| EXERCISE INSTRUCTIONS |
Please retype all of the data below, word for word.

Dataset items
────────────────────
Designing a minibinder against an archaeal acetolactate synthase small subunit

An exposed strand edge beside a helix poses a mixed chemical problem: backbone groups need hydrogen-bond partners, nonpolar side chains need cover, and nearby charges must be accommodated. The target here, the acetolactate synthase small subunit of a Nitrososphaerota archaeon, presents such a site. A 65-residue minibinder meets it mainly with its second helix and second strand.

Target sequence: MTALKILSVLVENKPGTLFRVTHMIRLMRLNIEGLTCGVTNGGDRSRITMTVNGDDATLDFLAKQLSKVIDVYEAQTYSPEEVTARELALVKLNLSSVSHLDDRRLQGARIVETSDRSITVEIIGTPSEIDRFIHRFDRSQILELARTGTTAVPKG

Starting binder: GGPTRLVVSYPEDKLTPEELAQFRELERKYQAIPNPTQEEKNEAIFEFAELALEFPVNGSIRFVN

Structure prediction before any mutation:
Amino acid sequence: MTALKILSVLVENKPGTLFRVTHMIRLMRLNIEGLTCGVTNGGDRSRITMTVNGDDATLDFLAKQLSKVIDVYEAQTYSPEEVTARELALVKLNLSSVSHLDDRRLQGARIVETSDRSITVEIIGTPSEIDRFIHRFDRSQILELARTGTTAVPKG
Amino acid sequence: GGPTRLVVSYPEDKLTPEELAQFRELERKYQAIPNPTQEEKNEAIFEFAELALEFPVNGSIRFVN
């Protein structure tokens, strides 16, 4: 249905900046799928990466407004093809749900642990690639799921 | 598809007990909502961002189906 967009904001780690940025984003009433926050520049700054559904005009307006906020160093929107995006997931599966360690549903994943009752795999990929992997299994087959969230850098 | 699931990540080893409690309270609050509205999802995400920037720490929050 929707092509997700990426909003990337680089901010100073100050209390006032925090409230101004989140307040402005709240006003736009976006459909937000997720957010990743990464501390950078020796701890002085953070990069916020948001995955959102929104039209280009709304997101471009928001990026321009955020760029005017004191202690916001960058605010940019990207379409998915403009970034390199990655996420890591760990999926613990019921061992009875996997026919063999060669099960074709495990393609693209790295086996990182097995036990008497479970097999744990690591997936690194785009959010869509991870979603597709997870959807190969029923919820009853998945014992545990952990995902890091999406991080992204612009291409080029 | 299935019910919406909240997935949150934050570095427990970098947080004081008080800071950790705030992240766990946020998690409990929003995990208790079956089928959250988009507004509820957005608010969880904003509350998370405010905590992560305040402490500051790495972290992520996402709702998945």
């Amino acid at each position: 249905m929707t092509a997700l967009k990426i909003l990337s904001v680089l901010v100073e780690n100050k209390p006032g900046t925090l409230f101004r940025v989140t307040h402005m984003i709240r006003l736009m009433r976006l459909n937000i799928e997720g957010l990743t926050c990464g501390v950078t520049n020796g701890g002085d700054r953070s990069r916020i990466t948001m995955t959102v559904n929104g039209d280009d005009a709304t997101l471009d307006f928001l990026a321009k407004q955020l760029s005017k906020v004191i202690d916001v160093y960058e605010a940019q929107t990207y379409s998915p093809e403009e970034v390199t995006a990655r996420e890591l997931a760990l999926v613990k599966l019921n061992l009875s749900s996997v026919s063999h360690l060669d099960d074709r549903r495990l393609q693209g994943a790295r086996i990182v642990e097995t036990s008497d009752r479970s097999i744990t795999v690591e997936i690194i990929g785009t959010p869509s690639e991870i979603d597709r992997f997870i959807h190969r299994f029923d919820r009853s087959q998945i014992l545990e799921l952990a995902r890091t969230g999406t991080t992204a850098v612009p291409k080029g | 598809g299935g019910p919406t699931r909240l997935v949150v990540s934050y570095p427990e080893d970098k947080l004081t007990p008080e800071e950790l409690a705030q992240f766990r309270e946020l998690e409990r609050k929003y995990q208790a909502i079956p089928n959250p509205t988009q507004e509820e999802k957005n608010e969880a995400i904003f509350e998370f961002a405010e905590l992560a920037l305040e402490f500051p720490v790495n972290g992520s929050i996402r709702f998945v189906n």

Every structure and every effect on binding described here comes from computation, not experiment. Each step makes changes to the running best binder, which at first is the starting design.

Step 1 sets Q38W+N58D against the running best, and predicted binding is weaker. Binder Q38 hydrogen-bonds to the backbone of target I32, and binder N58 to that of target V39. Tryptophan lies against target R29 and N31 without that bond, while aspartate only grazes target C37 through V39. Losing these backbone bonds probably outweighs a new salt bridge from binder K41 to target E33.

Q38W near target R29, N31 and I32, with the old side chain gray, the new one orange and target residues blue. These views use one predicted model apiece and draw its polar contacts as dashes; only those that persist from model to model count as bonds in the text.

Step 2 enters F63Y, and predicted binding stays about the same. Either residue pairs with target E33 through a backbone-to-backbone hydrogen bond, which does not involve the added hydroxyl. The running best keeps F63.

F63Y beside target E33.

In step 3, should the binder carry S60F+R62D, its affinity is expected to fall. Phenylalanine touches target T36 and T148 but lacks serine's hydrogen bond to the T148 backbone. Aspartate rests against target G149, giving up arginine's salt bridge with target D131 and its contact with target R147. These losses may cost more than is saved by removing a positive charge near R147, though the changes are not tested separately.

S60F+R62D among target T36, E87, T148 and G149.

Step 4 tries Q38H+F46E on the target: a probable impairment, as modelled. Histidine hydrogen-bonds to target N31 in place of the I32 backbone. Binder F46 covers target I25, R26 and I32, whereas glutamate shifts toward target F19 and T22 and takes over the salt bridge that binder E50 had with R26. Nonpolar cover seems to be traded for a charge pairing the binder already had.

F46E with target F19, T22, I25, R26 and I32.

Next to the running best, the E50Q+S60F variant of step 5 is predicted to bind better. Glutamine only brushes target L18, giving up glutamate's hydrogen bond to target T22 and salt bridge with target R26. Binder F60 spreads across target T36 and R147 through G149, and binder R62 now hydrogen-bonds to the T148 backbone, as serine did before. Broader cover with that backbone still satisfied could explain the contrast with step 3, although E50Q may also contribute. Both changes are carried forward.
────────────────────
| SOLUTION TO THIS EXERCISE |
Designing a minibinder against an archaeal acetolactate synthase small subunit

An exposed strand edge beside a helix poses a mixed chemical problem: backbone groups need hydrogen-bond partners, nonpolar side chains need cover, and nearby charges must be accommodated. The target here, the acetolactate synthase small subunit of a Nitrososphaerota archaeon, presents such a site. A 65-residue minibinder meets it mainly with its second helix and second strand.

Target sequence: MTALKILSVLVENKPGTLFRVTHMIRLMRLNIEGLTCGVTNGGDRSRITMTVNGDDATLDFLAKQLSKVIDVYEAQTYSPEEVTARELALVKLNLSSVSHLDDRRLQGARIVETSDRSITVEIIGTPSEIDRFIHRFDRSQILELARTGTTAVPKG

Starting binder: GGPTRLVVSYPEDKLTPEELAQFRELERKYQAIPNPTQEEKNEAIFEFAELALEFPVNGSIRFVN

Structure prediction before any mutation:
Amino acid sequence: MTALKILSVLVENKPGTLFRVTHMIRLMRLNIEGLTCGVTNGGDRSRITMTVNGDDATLDFLAKQLSKVIDVYEAQTYSPEEVTARELALVKLNLSSVSHLDDRRLQGARIVETSDRSITVEIIGTPSEIDRFIHRFDRSQILELARTGTTAVPKG
Amino acid sequence: GGPTRLVVSYPEDKLTPEELAQFRELERKYQAIPNPTQEEKNEAIFEFAELALEFPVNGSIRFVN
């Protein structure tokens, strides 16, 4: 249905900046799928990466407004093809749900642990690639799921 | 598809007990909502961002189906 967009904001780690940025984003009433926050520049700054559904005009307006906020160093929107995006997931599966360690549903994943009752795999990929992997299994087959969230850098 | 699931990540080893409690309270609050509205999802995400920037720490929050 929707092509997700990426909003990337680089901010100073100050209390006032925090409230101004989140307040402005709240006003736009976006459909937000997720957010990743990464501390950078020796701890002085953070990069916020948001995955959102929104039209280009709304997101471009928001990026321009955020760029005017004191202690916001960058605010940019990207379409998915403009970034390199990655996420890591760990999926613990019921061992009875996997026919063999060669099960074709495990393609693209790295086996990182097995036990008497479970097999744990690591997936690194785009959010869509991870979603597709997870959807190969029923919820009853998945014992545990952990995902890091999406991080992204612009291409080029 | 299935019910919406909240997935949150934050570095427990970098947080004081008080800071950790705030992240766990946020998690409990929003995990208790079956089928959250988009507004509820957005608010969880904003509350998370405010905590992560305040402490500051790495972290992520996402709702998945």
């Amino acid at each position: 249905m929707t092509a997700l967009k990426i909003l990337s904001v680089l901010v100073e780690n100050k209390p006032g900046t925090l409230f101004r940025v989140t307040h402005m984003i709240r006003l736009m009433r976006l459909n937000i799928e997720g957010l990743t926050c990464g501390v950078t520049n020796g701890g002085d700054r953070s990069r916020i990466t948001m995955t959102v559904n929104g039209d280009d005009a709304t997101l471009d307006f928001l990026a321009k407004q955020l760029s005017k906020v004191i202690d916001v160093y960058e605010a940019q929107t990207y379409s998915p093809e403009e970034v390199t995006a990655r996420e890591l997931a760990l999926v613990k599966l019921n061992l009875s749900s996997v026919s063999h360690l060669d099960d074709r549903r495990l393609q693209g994943a790295r086996i990182v642990e097995t036990s008497d009752r479970s097999i744990t795999v690591e997936i690194i990929g785009t959010p869509s690639e991870i979603d597709r992997f997870i959807h190969r299994f029923d919820r009853s087959q998945i014992l545990e799921l952990a995902r890091t969230g999406t991080t992204a850098v612009p291409k080029g | 598809g299935g019910p919406t699931r909240l997935v949150v990540s934050y570095p427990e080893d970098k947080l004081t007990p008080e800071e950790l409690a705030q992240f766990r309270e946020l998690e409990r609050k929003y995990q208790a909502i079956p089928n959250p509205t988009q507004e509820e999802k957005n608010e969880a995400i904003f509350e998370f961002a405010e905590l992560a920037l305040e402490f500051p720490v790495n972290g992520s929050i996402r709702f998945v189906n």

Every structure and every effect on binding described here comes from computation, not experiment. Each step makes changes to the running best binder, which at first is the starting design.

Step 1 sets Q38W+N58D against the running best, and predicted binding is weaker. Binder Q38 hydrogen-bonds to the backbone of target I32, and binder N58 to that of target V39. Tryptophan lies against target R29 and N31 without that bond, while aspartate only grazes target C37 through V39. Losing these backbone bonds probably outweighs a new salt bridge from binder K41 to target E33.

Q38W near target R29, N31 and I32, with the old side chain gray, the new one orange and target residues blue. These views use one predicted model apiece and draw its polar contacts as dashes; only those that persist from model to model count as bonds in the text.

Step 2 enters F63Y, and predicted binding stays about the same. Either residue pairs with target E33 through a backbone-to-backbone hydrogen bond, which does not involve the added hydroxyl. The running best keeps F63.

F63Y beside target E33.

In step 3, should the binder carry S60F+R62D, its affinity is expected to fall. Phenylalanine touches target T36 and T148 but lacks serine's hydrogen bond to the T148 backbone. Aspartate rests against target G149, giving up arginine's salt bridge with target D131 and its contact with target R147. These losses may cost more than is saved by removing a positive charge near R147, though the changes are not tested separately.

S60F+R62D among target T36, E87, T148 and G149.

Step 4 tries Q38H+F46E on the target: a probable impairment, as modelled. Histidine hydrogen-bonds to target N31 in place of the I32 backbone. Binder F46 covers target I25, R26 and I32, whereas glutamate shifts toward target F19 and T22 and takes over the salt bridge that binder E50 had with R26. Nonpolar cover seems to be traded for a charge pairing the binder already had.

F46E with target F19, T22, I25, R26 and I32.

Next to the running best, the E50Q+S60F variant of step 5 is predicted to bind better. Glutamine only brushes target L18, giving up glutamate's hydrogen bond to target T22 and salt bridge with target R26. Binder F60 spreads across target T36 and R147 through G149, and binder R62 now hydrogen-bonds to the T148 backbone, as serine did before. Broader cover with that backbone still satisfied could explain the contrast with step 3, although E50Q may also contribute. Both changes are carried forward.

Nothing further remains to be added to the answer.